Caitlin Sweeney the executive director of the Estuary Partnership told the Marin Independent-Journal, “I think where we are not seeing the same kinds of positive results that are the areas such as freshwater flowing into the estuary; the idea that we need a certain amount of freshwater coming from the Sacramento and San Joaquin rivers for example flowing into our estuary in order for the estuary to survive and all of the animals that depend on it.” 

Political Science or Biology?

For two years, the Trump Administration has been clear about their goal of “maximizing water deliveries” to agribusinesses and other water districts served by the federal Central Valley Project and State Water Project. The process has been led by Secretary of the Interior David Bernhardt, a former lobbyist and counsel for the Westlands Water District, the largest water district in the Central Valley.

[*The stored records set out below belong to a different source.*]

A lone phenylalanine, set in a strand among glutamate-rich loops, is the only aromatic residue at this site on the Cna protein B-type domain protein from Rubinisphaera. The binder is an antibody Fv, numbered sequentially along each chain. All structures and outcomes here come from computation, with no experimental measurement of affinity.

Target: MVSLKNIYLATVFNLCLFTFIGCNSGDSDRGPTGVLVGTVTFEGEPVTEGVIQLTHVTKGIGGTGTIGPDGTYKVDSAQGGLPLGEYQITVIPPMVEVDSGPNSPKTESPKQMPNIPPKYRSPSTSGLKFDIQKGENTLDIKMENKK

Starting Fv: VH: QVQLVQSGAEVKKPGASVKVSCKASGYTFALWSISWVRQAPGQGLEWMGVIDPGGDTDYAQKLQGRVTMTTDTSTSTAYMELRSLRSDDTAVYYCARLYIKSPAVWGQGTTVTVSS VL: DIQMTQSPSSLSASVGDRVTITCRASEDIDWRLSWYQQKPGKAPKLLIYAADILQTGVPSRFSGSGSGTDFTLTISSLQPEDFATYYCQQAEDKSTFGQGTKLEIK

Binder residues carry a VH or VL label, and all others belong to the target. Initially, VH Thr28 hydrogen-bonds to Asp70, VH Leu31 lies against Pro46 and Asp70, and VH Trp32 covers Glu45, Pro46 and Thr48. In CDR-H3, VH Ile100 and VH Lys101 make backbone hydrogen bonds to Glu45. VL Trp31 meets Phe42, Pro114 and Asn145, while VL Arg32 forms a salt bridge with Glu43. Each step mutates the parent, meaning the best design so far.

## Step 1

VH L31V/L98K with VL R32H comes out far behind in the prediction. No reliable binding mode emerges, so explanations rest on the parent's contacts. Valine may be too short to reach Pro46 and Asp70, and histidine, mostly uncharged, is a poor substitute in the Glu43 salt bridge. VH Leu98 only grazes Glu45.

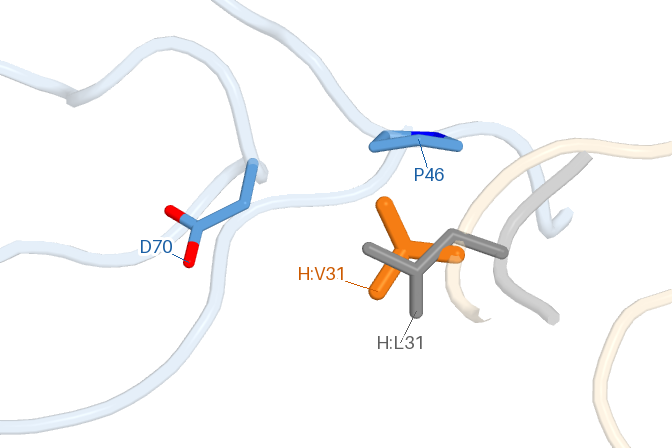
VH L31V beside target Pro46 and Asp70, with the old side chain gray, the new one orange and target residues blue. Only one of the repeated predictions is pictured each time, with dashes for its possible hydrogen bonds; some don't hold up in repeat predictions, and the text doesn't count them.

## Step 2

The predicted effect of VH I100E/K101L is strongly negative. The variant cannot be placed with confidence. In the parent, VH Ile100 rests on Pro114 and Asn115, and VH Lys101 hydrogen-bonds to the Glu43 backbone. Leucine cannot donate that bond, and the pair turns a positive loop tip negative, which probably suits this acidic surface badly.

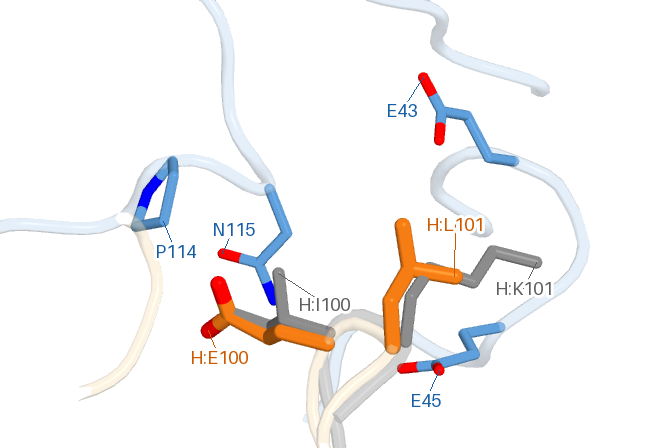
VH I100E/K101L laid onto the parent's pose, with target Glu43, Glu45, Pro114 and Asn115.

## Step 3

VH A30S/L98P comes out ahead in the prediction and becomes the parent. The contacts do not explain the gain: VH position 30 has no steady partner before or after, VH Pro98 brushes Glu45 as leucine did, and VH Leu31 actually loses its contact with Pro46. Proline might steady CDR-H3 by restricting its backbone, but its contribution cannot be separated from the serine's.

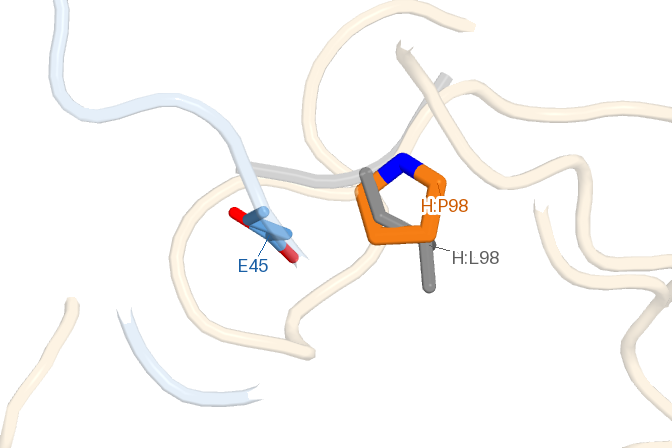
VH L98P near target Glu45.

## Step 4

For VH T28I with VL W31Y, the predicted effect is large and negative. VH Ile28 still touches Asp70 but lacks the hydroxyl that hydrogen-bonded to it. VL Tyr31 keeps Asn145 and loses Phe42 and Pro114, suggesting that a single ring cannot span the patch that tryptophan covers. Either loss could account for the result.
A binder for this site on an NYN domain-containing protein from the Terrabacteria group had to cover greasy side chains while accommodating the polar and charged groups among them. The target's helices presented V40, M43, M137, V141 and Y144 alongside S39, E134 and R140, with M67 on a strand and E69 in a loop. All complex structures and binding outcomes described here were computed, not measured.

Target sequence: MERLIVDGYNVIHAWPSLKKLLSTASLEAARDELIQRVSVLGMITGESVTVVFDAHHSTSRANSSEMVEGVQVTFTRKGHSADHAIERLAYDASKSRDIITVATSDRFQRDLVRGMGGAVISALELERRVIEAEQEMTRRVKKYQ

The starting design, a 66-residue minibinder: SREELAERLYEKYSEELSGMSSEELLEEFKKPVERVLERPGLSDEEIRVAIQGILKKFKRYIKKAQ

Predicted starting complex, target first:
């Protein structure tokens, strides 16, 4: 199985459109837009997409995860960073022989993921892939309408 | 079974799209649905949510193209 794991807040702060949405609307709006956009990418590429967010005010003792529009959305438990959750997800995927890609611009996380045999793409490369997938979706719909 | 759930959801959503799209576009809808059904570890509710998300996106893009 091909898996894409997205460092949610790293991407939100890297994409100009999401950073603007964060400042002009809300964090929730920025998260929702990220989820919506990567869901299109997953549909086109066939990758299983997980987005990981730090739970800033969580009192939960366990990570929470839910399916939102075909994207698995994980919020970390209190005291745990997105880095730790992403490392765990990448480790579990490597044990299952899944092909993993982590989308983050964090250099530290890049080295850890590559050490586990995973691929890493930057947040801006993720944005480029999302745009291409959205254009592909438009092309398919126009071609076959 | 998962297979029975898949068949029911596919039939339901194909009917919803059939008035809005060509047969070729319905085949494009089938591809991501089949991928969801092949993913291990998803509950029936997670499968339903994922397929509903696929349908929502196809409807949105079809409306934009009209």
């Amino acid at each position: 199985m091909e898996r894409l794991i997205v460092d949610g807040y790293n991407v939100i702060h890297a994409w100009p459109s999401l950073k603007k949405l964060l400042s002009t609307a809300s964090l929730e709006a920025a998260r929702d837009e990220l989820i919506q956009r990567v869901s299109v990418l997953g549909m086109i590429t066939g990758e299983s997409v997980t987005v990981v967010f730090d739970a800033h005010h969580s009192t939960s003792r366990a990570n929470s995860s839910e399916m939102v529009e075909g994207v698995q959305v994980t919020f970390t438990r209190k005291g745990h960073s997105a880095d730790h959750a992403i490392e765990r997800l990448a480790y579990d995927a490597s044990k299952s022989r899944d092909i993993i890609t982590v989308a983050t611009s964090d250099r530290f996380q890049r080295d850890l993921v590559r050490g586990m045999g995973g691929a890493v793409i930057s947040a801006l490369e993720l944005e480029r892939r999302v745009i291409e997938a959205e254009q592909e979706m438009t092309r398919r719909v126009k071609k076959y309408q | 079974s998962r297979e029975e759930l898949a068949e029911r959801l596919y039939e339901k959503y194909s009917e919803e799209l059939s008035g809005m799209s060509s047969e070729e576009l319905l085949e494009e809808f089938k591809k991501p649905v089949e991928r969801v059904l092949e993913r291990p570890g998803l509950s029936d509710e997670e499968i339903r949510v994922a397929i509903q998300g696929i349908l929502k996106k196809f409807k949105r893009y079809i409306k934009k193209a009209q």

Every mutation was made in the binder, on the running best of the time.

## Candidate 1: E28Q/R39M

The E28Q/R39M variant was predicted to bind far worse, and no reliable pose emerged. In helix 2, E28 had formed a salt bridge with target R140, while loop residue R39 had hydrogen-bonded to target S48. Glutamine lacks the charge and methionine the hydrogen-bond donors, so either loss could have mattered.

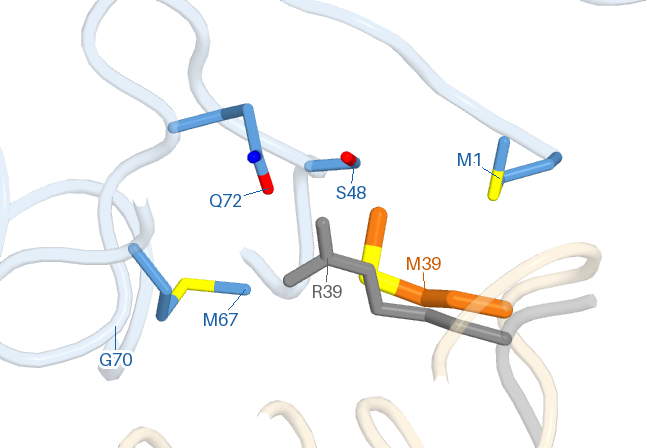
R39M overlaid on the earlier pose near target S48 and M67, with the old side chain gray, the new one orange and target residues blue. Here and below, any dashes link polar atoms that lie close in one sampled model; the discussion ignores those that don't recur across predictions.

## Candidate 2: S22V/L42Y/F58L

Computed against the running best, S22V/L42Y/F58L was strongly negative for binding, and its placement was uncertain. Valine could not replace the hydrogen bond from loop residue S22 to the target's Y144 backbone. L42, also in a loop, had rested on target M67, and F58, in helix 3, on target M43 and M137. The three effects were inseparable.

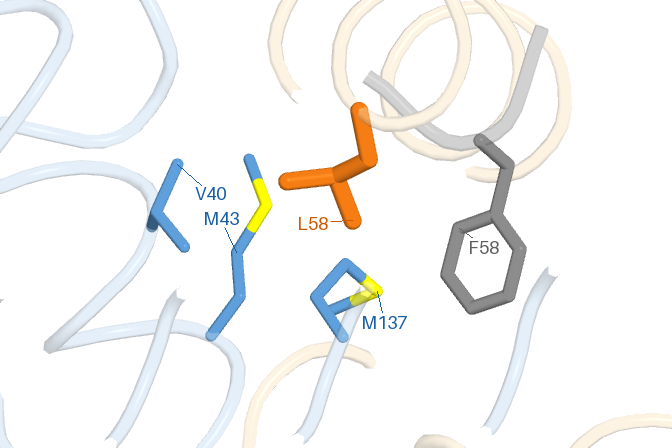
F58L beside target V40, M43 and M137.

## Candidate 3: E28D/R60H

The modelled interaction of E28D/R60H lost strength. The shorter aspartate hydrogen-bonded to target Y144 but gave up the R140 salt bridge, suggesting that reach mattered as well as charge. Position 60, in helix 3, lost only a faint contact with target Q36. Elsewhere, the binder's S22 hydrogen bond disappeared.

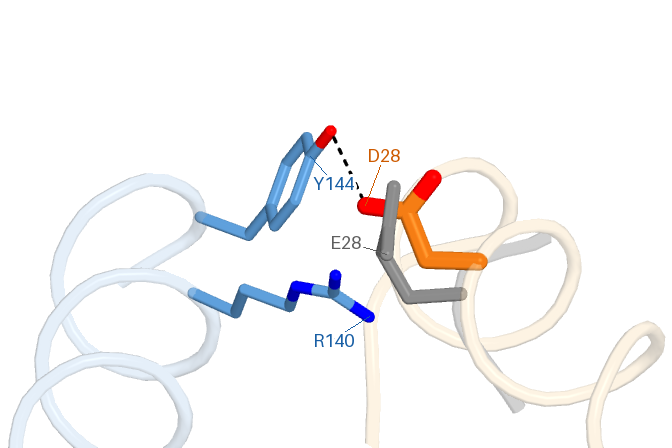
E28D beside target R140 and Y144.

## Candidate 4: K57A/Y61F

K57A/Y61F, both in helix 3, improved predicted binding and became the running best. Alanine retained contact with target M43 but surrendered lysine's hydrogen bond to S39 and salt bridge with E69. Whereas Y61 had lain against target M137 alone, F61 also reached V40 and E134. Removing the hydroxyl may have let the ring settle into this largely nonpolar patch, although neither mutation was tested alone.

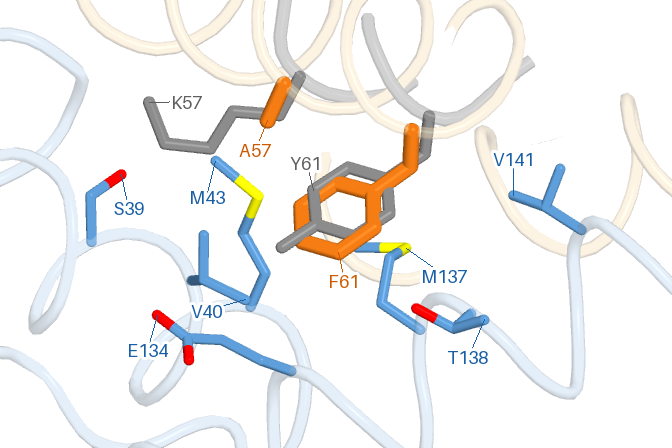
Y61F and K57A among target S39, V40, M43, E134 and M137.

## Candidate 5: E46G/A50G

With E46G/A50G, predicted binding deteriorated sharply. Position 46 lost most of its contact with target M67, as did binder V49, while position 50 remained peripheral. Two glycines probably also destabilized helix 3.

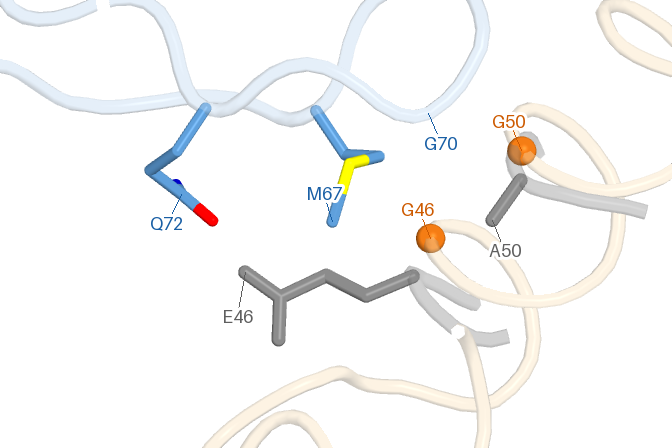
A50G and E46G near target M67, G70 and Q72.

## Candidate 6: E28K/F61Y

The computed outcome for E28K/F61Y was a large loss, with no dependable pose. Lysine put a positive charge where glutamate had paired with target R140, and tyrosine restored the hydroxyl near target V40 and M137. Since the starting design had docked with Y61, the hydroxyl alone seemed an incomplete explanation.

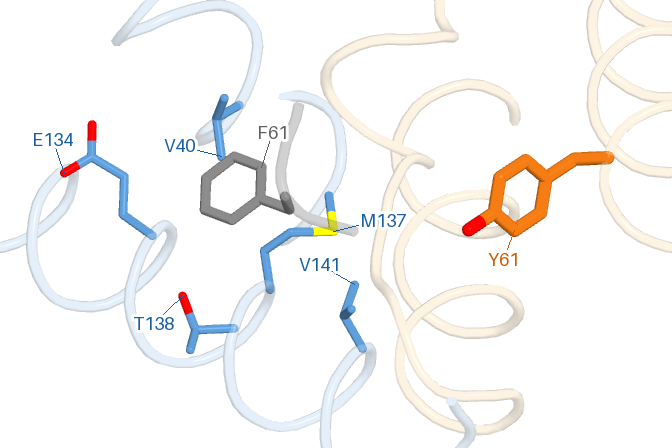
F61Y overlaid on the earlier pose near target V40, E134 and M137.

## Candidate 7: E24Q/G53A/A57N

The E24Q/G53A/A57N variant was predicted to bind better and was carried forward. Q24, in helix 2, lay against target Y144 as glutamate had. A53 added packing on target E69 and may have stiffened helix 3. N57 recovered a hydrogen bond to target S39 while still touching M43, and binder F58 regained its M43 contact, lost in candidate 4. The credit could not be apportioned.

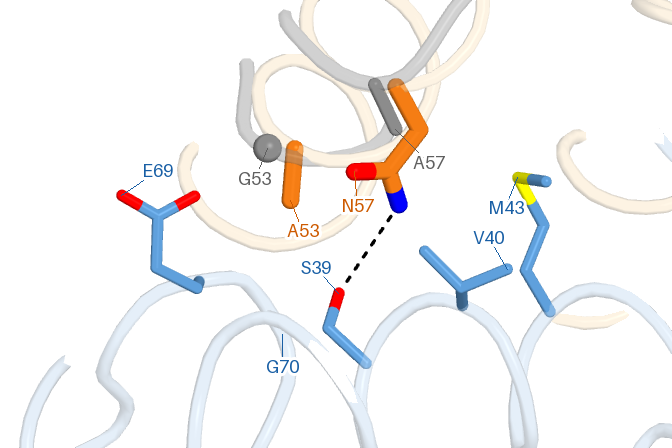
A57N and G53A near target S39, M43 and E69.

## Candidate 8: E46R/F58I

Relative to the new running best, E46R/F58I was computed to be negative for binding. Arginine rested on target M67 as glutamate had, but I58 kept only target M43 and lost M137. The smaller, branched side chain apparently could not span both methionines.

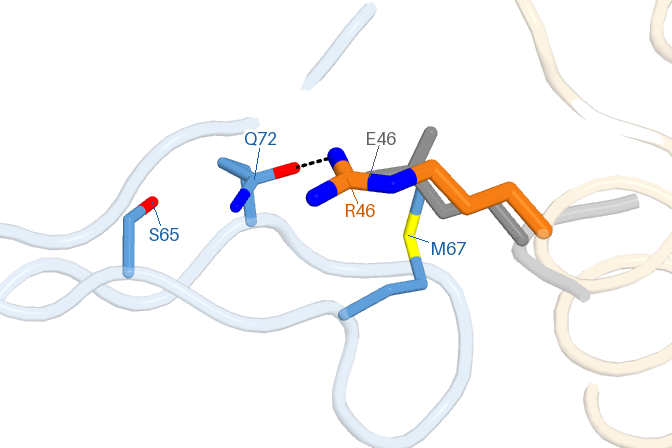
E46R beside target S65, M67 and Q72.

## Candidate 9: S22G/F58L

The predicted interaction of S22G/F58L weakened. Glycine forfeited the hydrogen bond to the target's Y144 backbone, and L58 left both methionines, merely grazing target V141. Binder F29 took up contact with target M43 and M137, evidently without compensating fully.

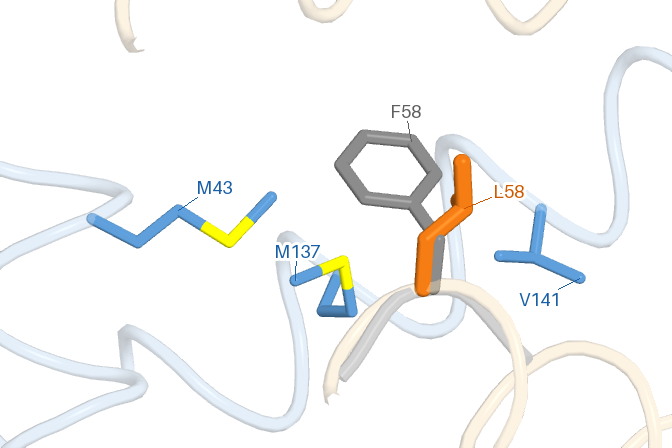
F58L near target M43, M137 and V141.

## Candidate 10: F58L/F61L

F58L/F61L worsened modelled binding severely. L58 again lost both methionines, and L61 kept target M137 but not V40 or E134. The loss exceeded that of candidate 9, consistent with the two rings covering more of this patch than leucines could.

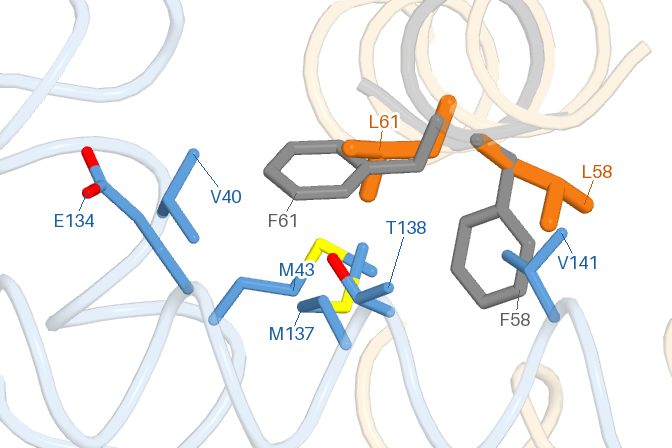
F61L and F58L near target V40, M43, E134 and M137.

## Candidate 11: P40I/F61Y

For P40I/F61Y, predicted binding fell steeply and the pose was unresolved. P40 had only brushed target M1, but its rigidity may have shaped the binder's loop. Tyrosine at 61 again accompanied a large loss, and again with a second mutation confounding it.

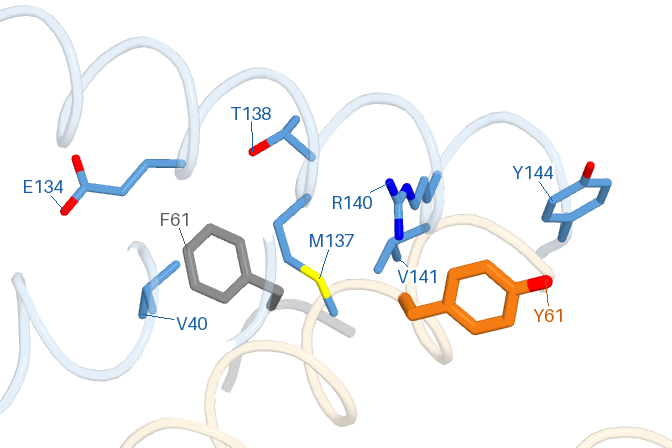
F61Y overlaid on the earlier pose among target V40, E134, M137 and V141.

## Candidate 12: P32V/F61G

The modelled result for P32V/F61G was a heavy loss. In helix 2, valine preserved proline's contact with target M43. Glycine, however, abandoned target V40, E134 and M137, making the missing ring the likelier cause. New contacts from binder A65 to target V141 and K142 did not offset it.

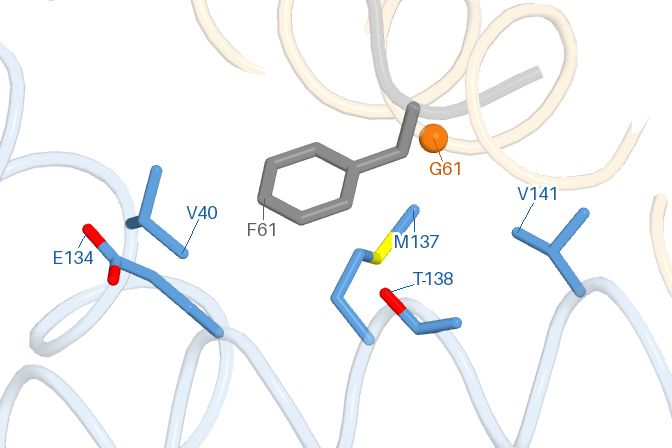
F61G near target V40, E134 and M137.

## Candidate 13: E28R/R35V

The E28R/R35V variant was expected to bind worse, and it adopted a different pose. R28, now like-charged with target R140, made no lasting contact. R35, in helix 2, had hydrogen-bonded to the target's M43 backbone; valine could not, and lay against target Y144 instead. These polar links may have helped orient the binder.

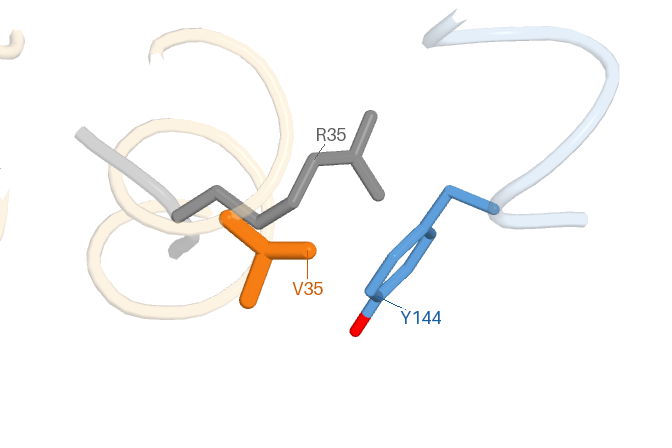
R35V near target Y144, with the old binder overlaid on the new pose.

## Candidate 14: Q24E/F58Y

Today’s BiOps replace 2008 fish and 2009 orcas biological opinions that were to be in effect for 20 years.The new BiOps are the result of a reconsultation process triggered in 2016 by CA Department of Water Resources and the US Bureau of Reclamation. 

To meet the president’s timeline, scientists at NOAA Fisheries and the U.S. Fish and Wildlife Service had to work at an unprecedented pace, cutting back the independent scientific review, and eliminating the public process.

On July 1, 2019, a group of career scientists with the National Marine Fisheries Service warned that the proposed project would jeopardize endangered salmon and violate the Endangered Species Act. The Trump Administration responded by removing those scientists and replacing them and a news staff began rewriting their biological opinion to greenlight the Trump Administration’s proposal.

They wrote that the plan posed risks to the threatened fish. They also said they did not have enough information to provide a thorough scientific review and that the process was being rushed by the Trump Administration to downplay the environmental impacts.